WHAT TO PRODUCE: Give the listing again, word for word, and let no picture into it.

*** Opening DATASET EXCERPTS ***

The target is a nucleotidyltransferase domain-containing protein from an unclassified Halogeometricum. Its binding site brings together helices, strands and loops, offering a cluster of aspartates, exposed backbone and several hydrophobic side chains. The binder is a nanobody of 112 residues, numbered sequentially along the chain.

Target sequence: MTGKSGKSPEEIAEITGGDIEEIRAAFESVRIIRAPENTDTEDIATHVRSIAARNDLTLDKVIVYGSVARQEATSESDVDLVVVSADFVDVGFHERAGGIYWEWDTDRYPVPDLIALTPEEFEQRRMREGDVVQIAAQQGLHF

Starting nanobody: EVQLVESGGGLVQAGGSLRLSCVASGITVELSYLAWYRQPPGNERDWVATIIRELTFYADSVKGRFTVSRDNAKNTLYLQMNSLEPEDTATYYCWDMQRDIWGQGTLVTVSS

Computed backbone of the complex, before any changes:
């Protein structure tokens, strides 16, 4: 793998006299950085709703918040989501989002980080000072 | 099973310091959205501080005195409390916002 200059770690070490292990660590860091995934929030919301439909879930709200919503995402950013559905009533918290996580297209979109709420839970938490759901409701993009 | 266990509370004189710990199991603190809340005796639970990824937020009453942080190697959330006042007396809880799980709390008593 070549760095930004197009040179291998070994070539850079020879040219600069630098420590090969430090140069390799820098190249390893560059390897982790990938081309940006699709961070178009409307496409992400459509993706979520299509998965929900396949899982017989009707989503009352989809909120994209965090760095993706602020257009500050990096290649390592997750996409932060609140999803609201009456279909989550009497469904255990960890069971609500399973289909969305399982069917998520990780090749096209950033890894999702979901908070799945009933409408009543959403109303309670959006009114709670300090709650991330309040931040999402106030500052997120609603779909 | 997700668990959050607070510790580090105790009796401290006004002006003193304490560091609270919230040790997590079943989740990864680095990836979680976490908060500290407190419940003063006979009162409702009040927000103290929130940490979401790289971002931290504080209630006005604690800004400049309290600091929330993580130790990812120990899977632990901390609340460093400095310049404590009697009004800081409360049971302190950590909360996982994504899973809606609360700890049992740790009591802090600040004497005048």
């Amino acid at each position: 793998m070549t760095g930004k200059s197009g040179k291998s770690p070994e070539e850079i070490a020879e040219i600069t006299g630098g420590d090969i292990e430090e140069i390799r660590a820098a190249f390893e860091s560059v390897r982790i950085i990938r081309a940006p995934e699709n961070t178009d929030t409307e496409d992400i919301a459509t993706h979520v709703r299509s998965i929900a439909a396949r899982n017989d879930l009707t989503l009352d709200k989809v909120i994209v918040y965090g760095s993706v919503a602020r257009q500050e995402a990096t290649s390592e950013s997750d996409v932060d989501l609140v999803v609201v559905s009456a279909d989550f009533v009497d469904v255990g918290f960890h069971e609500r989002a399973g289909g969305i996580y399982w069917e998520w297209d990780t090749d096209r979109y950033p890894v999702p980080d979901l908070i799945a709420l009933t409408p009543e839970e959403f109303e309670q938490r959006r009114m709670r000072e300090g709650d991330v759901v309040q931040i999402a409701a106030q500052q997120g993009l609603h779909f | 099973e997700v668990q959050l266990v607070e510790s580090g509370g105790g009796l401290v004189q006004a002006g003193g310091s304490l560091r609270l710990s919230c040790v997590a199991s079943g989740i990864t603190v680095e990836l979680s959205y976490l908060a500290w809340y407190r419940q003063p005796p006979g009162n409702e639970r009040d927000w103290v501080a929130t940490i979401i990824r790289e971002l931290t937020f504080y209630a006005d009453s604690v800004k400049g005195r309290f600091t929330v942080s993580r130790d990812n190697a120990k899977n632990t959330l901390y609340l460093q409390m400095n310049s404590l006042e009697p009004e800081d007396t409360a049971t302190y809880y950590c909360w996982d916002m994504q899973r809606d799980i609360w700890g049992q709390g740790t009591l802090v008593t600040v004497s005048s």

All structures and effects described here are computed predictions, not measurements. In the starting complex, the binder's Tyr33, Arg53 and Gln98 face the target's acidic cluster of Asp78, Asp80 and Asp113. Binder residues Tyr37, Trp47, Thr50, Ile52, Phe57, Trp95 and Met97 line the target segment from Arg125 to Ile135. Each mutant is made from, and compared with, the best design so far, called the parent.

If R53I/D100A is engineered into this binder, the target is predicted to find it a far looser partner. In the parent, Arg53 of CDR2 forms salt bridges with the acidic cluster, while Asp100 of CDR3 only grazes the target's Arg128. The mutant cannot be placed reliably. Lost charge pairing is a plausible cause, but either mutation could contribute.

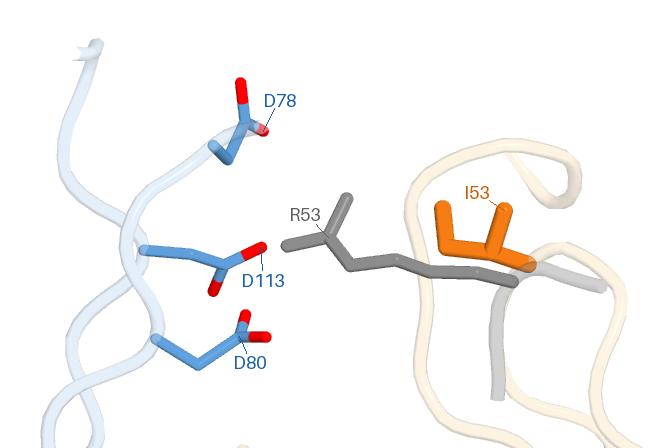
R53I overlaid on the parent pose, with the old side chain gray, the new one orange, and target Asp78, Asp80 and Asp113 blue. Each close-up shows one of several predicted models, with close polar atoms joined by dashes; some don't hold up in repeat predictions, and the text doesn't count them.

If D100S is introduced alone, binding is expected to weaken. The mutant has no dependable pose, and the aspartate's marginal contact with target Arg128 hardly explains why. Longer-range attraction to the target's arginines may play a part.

*** Closing DATASET EXCERPTS ***

WRITTEN RESPONSE:
The target is a nucleotidyltransferase domain-containing protein from an unclassified Halogeometricum. Its binding site brings together helices, strands and loops, offering a cluster of aspartates, exposed backbone and several hydrophobic side chains. The binder is a nanobody of 112 residues, numbered sequentially along the chain.

Target sequence: MTGKSGKSPEEIAEITGGDIEEIRAAFESVRIIRAPENTDTEDIATHVRSIAARNDLTLDKVIVYGSVARQEATSESDVDLVVVSADFVDVGFHERAGGIYWEWDTDRYPVPDLIALTPEEFEQRRMREGDVVQIAAQQGLHF

Starting nanobody: EVQLVESGGGLVQAGGSLRLSCVASGITVELSYLAWYRQPPGNERDWVATIIRELTFYADSVKGRFTVSRDNAKNTLYLQMNSLEPEDTATYYCWDMQRDIWGQGTLVTVSS

Computed backbone of the complex, before any changes:
């Protein structure tokens, strides 16, 4: 793998006299950085709703918040989501989002980080000072 | 099973310091959205501080005195409390916002 200059770690070490292990660590860091995934929030919301439909879930709200919503995402950013559905009533918290996580297209979109709420839970938490759901409701993009 | 266990509370004189710990199991603190809340005796639970990824937020009453942080190697959330006042007396809880799980709390008593 070549760095930004197009040179291998070994070539850079020879040219600069630098420590090969430090140069390799820098190249390893560059390897982790990938081309940006699709961070178009409307496409992400459509993706979520299509998965929900396949899982017989009707989503009352989809909120994209965090760095993706602020257009500050990096290649390592997750996409932060609140999803609201009456279909989550009497469904255990960890069971609500399973289909969305399982069917998520990780090749096209950033890894999702979901908070799945009933409408009543959403109303309670959006009114709670300090709650991330309040931040999402106030500052997120609603779909 | 997700668990959050607070510790580090105790009796401290006004002006003193304490560091609270919230040790997590079943989740990864680095990836979680976490908060500290407190419940003063006979009162409702009040927000103290929130940490979401790289971002931290504080209630006005604690800004400049309290600091929330993580130790990812120990899977632990901390609340460093400095310049404590009697009004800081409360049971302190950590909360996982994504899973809606609360700890049992740790009591802090600040004497005048």
């Amino acid at each position: 793998m070549t760095g930004k200059s197009g040179k291998s770690p070994e070539e850079i070490a020879e040219i600069t006299g630098g420590d090969i292990e430090e140069i390799r660590a820098a190249f390893e860091s560059v390897r982790i950085i990938r081309a940006p995934e699709n961070t178009d929030t409307e496409d992400i919301a459509t993706h979520v709703r299509s998965i929900a439909a396949r899982n017989d879930l009707t989503l009352d709200k989809v909120i994209v918040y965090g760095s993706v919503a602020r257009q500050e995402a990096t290649s390592e950013s997750d996409v932060d989501l609140v999803v609201v559905s009456a279909d989550f009533v009497d469904v255990g918290f960890h069971e609500r989002a399973g289909g969305i996580y399982w069917e998520w297209d990780t090749d096209r979109y950033p890894v999702p980080d979901l908070i799945a709420l009933t409408p009543e839970e959403f109303e309670q938490r959006r009114m709670r000072e300090g709650d991330v759901v309040q931040i999402a409701a106030q500052q997120g993009l609603h779909f | 099973e997700v668990q959050l266990v607070e510790s580090g509370g105790g009796l401290v004189q006004a002006g003193g310091s304490l560091r609270l710990s919230c040790v997590a199991s079943g989740i990864t603190v680095e990836l979680s959205y976490l908060a500290w809340y407190r419940q003063p005796p006979g009162n409702e639970r009040d927000w103290v501080a929130t940490i979401i990824r790289e971002l931290t937020f504080y209630a006005d009453s604690v800004k400049g005195r309290f600091t929330v942080s993580r130790d990812n190697a120990k899977n632990t959330l901390y609340l460093q409390m400095n310049s404590l006042e009697p009004e800081d007396t409360a049971t302190y809880y950590c909360w996982d916002m994504q899973r809606d799980i609360w700890g049992q709390g740790t009591l802090v008593t600040v004497s005048s």

All structures and effects described here are computed predictions, not measurements. In the starting complex, the binder's Tyr33, Arg53 and Gln98 face the target's acidic cluster of Asp78, Asp80 and Asp113. Binder residues Tyr37, Trp47, Thr50, Ile52, Phe57, Trp95 and Met97 line the target segment from Arg125 to Ile135. Each mutant is made from, and compared with, the best design so far, called the parent.

If R53I/D100A is engineered into this binder, the target is predicted to find it a far looser partner. In the parent, Arg53 of CDR2 forms salt bridges with the acidic cluster, while Asp100 of CDR3 only grazes the target's Arg128. The mutant cannot be placed reliably. Lost charge pairing is a plausible cause, but either mutation could contribute.

R53I overlaid on the parent pose, with the old side chain gray, the new one orange, and target Asp78, Asp80 and Asp113 blue. Each close-up shows one of several predicted models, with close polar atoms joined by dashes; some don't hold up in repeat predictions, and the text doesn't count them.

If D100S is introduced alone, binding is expected to weaken. The mutant has no dependable pose, and the aspartate's marginal contact with target Arg128 hardly explains why. Longer-range attraction to the target's arginines may play a part.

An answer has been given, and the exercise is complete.